(Stored items)
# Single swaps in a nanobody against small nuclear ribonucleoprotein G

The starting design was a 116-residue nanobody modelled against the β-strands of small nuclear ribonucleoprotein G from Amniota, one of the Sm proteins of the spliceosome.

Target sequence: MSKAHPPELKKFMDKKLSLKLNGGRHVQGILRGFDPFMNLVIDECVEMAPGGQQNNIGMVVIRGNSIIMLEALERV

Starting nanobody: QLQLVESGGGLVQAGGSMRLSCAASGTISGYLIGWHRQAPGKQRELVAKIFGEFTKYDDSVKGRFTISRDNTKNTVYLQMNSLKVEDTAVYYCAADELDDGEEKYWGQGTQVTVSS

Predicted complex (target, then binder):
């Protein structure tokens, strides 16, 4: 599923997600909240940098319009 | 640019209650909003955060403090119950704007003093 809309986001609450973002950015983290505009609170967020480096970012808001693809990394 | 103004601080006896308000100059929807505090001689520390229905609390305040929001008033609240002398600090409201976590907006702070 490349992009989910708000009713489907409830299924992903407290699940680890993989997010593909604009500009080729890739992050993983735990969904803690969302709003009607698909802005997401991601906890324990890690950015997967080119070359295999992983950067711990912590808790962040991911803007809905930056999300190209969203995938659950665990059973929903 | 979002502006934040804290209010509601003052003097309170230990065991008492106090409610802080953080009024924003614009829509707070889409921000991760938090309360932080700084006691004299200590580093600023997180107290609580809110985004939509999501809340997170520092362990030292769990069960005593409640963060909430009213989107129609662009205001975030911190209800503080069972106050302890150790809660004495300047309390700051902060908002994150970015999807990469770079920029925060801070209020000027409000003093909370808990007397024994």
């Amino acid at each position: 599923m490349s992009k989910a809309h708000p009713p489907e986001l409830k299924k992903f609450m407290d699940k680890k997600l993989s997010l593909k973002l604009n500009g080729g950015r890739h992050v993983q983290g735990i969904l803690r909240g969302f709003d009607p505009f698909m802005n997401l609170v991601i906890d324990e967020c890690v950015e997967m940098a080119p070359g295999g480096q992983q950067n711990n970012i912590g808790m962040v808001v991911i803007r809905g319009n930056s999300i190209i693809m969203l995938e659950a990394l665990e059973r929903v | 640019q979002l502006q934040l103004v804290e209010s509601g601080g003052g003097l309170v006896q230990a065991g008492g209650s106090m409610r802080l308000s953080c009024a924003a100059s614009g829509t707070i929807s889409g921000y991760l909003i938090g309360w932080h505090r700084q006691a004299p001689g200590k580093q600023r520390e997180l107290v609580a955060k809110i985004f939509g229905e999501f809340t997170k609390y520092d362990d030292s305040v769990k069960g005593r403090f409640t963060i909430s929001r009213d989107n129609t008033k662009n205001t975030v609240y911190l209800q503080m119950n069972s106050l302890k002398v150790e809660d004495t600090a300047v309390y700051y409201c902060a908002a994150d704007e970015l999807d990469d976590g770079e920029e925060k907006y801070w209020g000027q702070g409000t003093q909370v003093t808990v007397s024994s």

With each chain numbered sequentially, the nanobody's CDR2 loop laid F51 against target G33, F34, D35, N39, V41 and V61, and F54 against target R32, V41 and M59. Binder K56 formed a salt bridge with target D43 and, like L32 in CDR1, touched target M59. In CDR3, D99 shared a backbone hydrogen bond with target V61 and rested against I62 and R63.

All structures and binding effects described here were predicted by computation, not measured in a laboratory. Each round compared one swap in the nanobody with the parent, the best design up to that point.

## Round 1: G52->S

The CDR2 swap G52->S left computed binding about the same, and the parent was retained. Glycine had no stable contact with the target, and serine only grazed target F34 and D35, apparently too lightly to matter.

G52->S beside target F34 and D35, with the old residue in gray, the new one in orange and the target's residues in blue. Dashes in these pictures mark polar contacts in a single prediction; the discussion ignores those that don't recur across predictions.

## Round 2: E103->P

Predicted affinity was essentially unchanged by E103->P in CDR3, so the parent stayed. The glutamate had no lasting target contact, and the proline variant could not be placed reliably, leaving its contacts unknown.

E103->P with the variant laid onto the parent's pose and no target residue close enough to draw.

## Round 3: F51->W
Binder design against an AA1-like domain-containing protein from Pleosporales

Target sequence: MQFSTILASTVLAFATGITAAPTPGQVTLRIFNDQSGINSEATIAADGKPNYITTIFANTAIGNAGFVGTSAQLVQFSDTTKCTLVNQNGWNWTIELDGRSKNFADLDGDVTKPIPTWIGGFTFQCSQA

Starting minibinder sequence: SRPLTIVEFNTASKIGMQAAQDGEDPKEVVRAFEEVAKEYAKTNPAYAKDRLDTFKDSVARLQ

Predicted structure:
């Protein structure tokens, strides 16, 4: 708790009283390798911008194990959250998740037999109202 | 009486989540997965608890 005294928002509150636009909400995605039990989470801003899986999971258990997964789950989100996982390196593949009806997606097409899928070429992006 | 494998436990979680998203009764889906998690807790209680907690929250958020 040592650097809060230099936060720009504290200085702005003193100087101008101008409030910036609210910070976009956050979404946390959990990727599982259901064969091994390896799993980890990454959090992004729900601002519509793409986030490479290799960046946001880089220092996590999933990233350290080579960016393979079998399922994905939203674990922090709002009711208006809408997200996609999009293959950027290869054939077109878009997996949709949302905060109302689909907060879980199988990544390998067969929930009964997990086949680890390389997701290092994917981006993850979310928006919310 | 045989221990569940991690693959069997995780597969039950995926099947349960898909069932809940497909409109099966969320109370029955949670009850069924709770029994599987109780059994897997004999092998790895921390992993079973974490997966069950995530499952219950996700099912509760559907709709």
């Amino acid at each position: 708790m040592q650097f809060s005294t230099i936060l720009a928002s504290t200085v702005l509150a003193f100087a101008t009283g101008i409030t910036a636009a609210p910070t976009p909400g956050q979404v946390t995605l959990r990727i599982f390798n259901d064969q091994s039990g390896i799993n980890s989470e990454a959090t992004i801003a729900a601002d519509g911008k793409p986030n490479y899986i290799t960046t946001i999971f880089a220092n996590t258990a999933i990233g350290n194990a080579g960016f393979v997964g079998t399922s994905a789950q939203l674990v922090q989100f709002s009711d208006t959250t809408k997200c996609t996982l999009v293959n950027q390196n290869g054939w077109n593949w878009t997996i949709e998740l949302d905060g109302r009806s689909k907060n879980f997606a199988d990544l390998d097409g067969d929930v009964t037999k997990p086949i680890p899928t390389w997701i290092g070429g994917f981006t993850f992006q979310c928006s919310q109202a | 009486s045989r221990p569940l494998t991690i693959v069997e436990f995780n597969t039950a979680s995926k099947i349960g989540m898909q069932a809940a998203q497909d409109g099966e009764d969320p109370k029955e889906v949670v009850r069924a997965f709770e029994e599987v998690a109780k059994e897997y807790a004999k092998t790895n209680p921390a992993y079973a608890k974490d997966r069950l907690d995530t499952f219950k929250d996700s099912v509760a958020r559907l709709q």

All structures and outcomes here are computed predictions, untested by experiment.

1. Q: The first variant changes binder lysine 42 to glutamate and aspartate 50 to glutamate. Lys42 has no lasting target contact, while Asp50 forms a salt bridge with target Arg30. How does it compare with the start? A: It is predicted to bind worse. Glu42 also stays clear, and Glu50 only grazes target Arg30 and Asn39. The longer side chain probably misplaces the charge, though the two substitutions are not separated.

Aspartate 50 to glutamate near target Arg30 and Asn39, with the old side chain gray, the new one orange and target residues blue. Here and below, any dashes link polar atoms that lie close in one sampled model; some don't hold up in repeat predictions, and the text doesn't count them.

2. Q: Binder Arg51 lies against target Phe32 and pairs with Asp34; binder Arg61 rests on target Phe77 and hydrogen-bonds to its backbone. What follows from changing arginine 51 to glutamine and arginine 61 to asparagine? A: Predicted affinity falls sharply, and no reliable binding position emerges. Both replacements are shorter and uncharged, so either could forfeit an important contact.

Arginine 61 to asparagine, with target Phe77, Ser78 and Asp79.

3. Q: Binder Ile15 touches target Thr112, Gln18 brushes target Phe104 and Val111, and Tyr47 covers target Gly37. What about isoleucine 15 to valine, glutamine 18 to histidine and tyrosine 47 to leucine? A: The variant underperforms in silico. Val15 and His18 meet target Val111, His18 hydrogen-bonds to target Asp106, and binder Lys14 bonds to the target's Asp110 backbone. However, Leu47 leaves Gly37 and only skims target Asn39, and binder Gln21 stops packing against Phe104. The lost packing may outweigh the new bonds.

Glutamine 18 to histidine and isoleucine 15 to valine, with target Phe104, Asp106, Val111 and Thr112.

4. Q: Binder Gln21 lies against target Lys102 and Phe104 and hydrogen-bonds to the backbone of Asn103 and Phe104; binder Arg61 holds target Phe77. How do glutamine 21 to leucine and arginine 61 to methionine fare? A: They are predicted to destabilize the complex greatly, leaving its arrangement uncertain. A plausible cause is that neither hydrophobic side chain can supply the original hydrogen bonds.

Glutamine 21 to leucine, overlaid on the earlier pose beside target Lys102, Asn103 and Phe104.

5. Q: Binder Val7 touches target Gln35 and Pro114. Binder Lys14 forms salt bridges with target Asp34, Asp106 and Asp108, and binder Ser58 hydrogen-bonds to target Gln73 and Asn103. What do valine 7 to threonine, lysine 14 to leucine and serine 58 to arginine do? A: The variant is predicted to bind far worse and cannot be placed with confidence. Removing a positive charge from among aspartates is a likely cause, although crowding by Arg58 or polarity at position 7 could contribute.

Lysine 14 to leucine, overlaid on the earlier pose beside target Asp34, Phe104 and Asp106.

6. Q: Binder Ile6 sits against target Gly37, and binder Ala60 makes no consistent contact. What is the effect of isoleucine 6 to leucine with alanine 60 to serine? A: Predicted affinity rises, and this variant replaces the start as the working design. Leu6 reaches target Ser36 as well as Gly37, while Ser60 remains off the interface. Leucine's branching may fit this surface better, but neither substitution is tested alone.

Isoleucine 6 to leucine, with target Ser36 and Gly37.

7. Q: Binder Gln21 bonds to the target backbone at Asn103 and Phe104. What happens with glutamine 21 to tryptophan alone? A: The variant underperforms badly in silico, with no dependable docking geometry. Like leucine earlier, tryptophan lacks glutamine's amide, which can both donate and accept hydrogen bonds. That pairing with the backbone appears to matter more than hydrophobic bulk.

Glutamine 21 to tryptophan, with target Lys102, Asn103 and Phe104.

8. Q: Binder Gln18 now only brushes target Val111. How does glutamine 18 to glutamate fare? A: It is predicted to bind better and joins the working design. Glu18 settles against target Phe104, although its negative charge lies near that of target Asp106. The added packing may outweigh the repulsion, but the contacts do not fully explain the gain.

- _Try it_:
Reproduce only the lines above spanning from the line containing "Lysine 14 to leucine, overlaid" through the line containing "Isoleucine 6 to leucine, with", word for word.

- _Exercise result_:
Lysine 14 to leucine, overlaid on the earlier pose beside target Asp34, Phe104 and Asp106.

6. Q: Binder Ile6 sits against target Gly37, and binder Ala60 makes no consistent contact. What is the effect of isoleucine 6 to leucine with alanine 60 to serine? A: Predicted affinity rises, and this variant replaces the start as the working design. Leu6 reaches target Ser36 as well as Gly37, while Ser60 remains off the interface. Leucine's branching may fit this surface better, but neither substitution is tested alone.

Isoleucine 6 to leucine, with target Ser36 and Gly37.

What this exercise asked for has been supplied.